= Beginning of Section =
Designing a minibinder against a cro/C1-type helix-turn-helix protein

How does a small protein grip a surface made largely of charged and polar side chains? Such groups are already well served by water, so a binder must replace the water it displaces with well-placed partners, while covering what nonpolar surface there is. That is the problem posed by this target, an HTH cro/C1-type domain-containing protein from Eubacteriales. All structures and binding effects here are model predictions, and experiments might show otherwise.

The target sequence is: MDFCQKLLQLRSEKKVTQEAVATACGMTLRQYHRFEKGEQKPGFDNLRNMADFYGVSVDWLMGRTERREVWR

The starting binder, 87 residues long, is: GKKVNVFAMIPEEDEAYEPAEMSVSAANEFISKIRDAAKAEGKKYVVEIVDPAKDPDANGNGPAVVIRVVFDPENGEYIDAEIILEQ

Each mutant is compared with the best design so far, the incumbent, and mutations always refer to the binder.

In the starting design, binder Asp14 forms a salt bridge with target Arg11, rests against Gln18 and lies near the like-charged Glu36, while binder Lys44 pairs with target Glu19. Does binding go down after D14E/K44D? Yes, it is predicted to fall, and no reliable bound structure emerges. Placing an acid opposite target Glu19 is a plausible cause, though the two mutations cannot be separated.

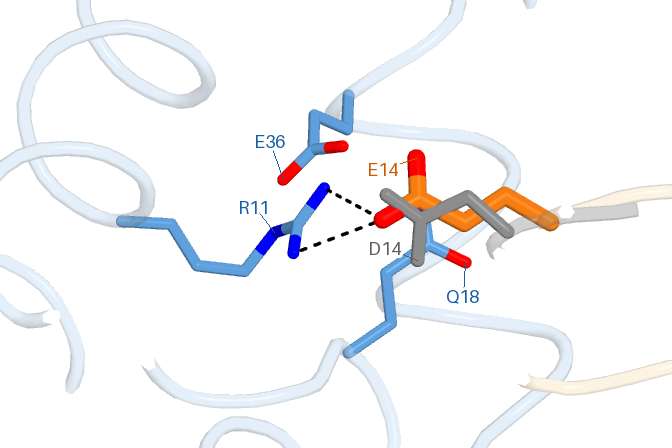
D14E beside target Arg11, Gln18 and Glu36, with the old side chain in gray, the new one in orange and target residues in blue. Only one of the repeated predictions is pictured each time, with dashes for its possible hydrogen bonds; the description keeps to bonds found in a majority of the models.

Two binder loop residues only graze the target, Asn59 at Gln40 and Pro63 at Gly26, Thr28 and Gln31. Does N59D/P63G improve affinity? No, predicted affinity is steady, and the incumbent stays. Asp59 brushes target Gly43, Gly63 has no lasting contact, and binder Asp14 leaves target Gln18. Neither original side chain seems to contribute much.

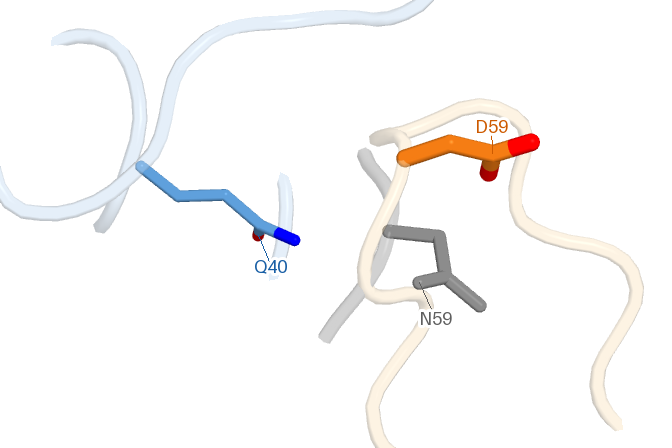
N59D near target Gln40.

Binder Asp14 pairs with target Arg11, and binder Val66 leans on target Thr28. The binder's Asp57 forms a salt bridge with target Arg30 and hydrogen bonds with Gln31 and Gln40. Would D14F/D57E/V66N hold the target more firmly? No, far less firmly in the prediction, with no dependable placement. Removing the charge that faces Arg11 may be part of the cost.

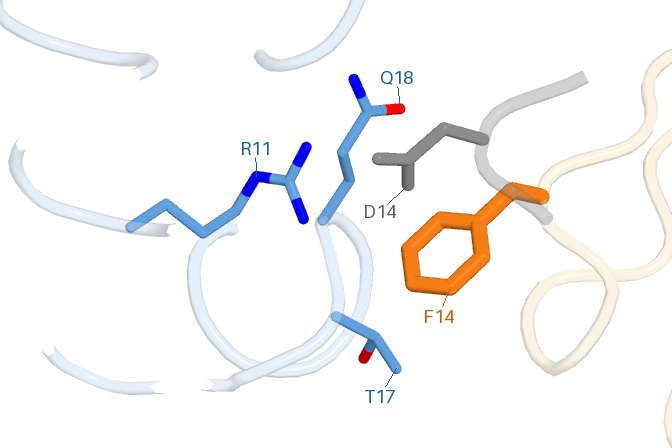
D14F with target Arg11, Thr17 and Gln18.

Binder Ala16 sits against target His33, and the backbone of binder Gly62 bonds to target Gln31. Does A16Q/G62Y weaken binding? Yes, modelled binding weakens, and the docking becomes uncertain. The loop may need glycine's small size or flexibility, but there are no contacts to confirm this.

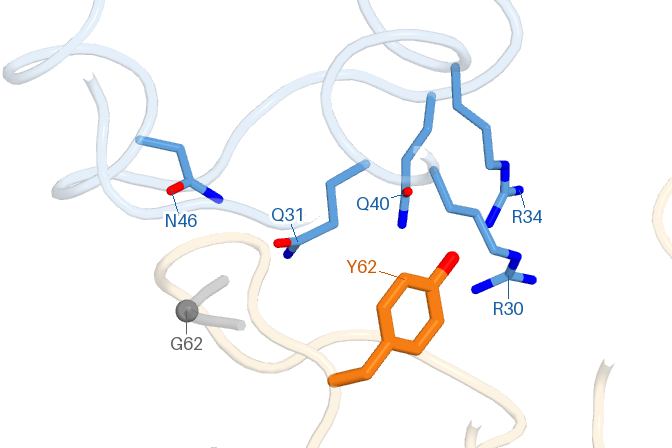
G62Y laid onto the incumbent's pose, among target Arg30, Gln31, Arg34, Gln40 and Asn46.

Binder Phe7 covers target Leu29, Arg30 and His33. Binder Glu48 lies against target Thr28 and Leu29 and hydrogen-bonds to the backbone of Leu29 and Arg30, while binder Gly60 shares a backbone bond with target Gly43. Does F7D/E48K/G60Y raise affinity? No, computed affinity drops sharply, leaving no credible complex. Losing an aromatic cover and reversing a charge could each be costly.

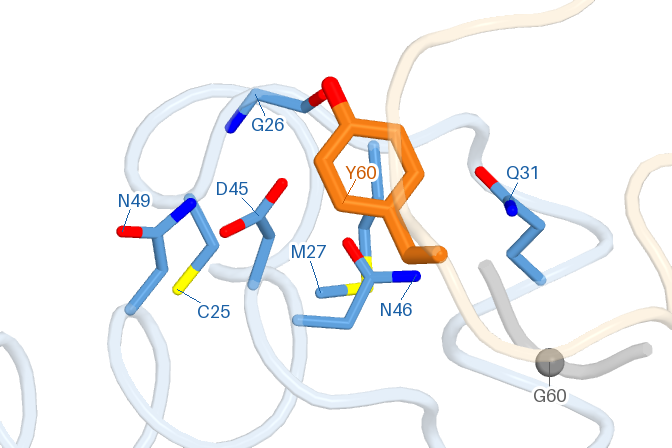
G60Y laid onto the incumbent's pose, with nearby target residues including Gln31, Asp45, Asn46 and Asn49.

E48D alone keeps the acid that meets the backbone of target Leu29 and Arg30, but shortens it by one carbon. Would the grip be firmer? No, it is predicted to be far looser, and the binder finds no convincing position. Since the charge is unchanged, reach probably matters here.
= End of Section =
When a line above contains the string "forms", copy that line.

In the starting design, binder Asp14 forms a salt bridge with target Arg11, rests against Gln18 and lies near the like-charged Glu36, while binder Lys44 pairs with target Glu19. Does binding go down after D14E/K44D? Yes, it is predicted to fall, and no reliable bound structure emerges. Placing an acid opposite target Glu19 is a plausible cause, though the two mutations cannot be separated.
Binder Asp14 pairs with target Arg11, and binder Val66 leans on target Thr28. The binder's Asp57 forms a salt bridge with target Arg30 and hydrogen bonds with Gln31 and Gln40. Would D14F/D57E/V66N hold the target more firmly? No, far less firmly in the prediction, with no dependable placement. Removing the charge that faces Arg11 may be part of the cost.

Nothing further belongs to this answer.